OK, Aspen had a big and well received trading update on Friday and Paul said something that made sense. He said, now that was better worded than the Discovery one. And the reason being that the company points out that for the purposes of reporting whilst the company is in acquisitive growth is a measure of diluted normalised earnings per share. But the company points out the following, to help you understand: "DNHEPS from continuing operations comprises diluted headline earnings per share adjusted for specific non-trading items. DNHEPS is the primary measure used by management to assess Aspen's underlying financial performance."


It makes sense, but I can hear the purists howling and I side with them for the purposes of trying to value the business. With so many different account moving parts, why should you neglect the costs associated with the conversion of preference shares to ordinary shares. That is of course a dilution and by extension carries a cost to existing shareholders, regardless of whether that is a once off or not.

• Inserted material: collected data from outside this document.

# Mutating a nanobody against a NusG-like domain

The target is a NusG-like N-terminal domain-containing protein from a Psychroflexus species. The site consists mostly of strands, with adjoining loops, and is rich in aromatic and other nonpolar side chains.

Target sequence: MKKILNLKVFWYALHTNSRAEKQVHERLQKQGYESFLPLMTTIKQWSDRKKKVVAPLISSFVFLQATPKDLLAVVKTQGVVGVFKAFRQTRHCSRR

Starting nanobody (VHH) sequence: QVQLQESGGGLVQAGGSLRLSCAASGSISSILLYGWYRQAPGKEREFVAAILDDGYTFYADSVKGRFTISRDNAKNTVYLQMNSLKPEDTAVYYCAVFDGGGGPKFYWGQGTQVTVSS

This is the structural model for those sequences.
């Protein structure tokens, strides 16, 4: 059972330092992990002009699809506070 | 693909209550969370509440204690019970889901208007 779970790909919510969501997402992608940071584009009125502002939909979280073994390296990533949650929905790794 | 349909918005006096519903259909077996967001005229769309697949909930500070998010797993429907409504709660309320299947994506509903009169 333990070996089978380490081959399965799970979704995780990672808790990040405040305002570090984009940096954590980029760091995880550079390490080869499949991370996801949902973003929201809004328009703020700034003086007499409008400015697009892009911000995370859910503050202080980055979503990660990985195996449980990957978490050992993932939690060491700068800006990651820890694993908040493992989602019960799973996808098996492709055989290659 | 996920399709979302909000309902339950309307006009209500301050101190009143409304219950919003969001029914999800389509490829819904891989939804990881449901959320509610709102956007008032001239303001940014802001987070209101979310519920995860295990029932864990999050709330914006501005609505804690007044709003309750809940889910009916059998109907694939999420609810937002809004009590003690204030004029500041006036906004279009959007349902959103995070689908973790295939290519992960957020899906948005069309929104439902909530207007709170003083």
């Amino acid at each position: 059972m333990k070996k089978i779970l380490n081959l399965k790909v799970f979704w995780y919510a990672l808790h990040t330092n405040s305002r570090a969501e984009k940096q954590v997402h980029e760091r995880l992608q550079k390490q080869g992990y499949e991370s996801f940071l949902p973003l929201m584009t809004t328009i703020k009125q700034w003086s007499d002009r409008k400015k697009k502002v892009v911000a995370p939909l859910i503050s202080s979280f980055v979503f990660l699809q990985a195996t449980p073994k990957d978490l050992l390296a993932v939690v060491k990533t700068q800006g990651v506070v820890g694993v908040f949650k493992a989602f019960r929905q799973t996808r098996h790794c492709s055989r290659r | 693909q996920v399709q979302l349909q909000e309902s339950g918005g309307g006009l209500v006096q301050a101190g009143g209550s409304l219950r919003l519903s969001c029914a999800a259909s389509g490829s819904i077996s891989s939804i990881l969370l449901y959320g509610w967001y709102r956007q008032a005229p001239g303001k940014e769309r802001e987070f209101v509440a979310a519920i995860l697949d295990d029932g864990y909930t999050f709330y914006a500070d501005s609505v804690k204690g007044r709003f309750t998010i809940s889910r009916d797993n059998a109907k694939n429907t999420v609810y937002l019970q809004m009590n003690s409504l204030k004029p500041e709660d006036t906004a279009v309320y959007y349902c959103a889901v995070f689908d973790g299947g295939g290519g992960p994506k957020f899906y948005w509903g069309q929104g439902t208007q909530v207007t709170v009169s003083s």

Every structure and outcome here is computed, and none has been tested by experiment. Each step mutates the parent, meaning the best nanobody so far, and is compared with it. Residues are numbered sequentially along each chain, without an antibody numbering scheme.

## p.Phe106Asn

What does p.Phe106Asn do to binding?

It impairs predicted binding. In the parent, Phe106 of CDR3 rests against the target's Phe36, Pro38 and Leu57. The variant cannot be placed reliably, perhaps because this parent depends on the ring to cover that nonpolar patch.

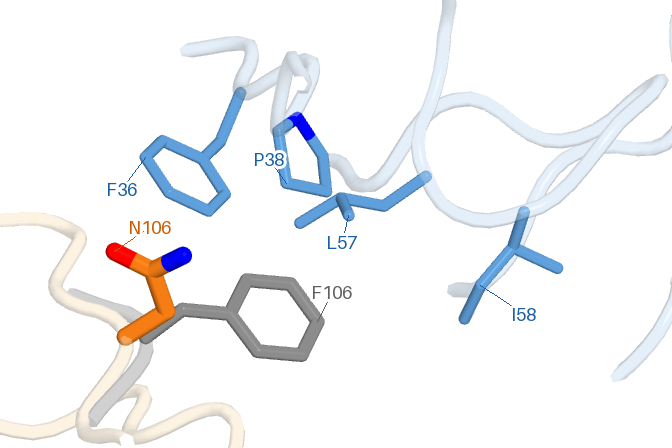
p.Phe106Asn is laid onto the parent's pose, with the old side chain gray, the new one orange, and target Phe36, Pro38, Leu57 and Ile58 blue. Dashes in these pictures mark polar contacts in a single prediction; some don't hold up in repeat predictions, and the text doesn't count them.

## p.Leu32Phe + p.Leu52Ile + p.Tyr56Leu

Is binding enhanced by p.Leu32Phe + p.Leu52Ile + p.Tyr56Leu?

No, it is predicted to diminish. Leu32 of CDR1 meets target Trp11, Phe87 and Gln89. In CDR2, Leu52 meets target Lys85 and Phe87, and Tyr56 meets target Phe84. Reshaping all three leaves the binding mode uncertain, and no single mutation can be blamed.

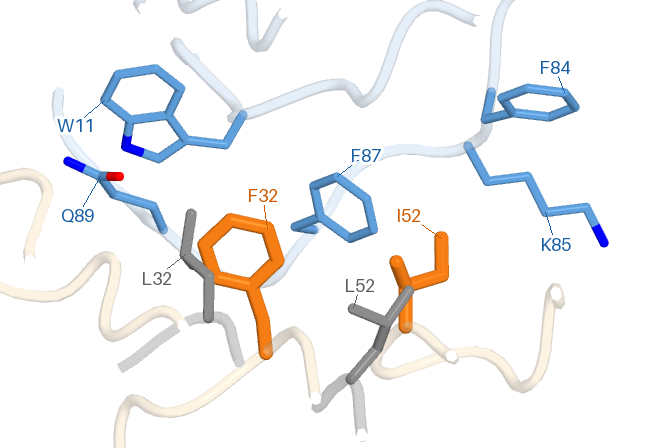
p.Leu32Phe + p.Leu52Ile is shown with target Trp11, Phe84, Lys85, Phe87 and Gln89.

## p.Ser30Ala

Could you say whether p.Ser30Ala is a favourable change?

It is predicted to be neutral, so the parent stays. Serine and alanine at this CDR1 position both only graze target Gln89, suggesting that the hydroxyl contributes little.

But for the purposes of the trading update and the reflection to the rest of the market, a 26 to 33 percent increase in their DNHEPS (diluted normalised headline earnings per share) from continuing operations is pleasing. And the market reacted positively, reflecting this, the stock rallied 4.4 percent to close a cent shy of 236 ZAR a share.


The results will be released on the 11th of September this year. Last year, the same comparable number was 636.2 cents. In the middle of the range, an increase of 29.5 percent, that will translate for the full year earnings through to 823.9 cents. And the stock at 236 ZAR? Expensive? For sure, but in life you almost always pay for quality, and a company of this nature that is growing so quickly perhaps a 28 multiple might seems excessively steep, but the other measure, price to earnings over growth rates (PEG ratio), that is closer to 1 times. Which means that it is about in the middle of the range. Because relative to their South African peer (that is all now, and perhaps no longer) the stock is expensive.


But ...... Both Glaxo and Sanofi command 20 plus earnings multiples, Dr. Reddy's too. Even some of the older and well established types are close to a 20 multiple, Pfizer and Novartis command a 19 plus multiple. For a very fast growing emerging market generic company, perhaps it is not as wildly expensive as you might think.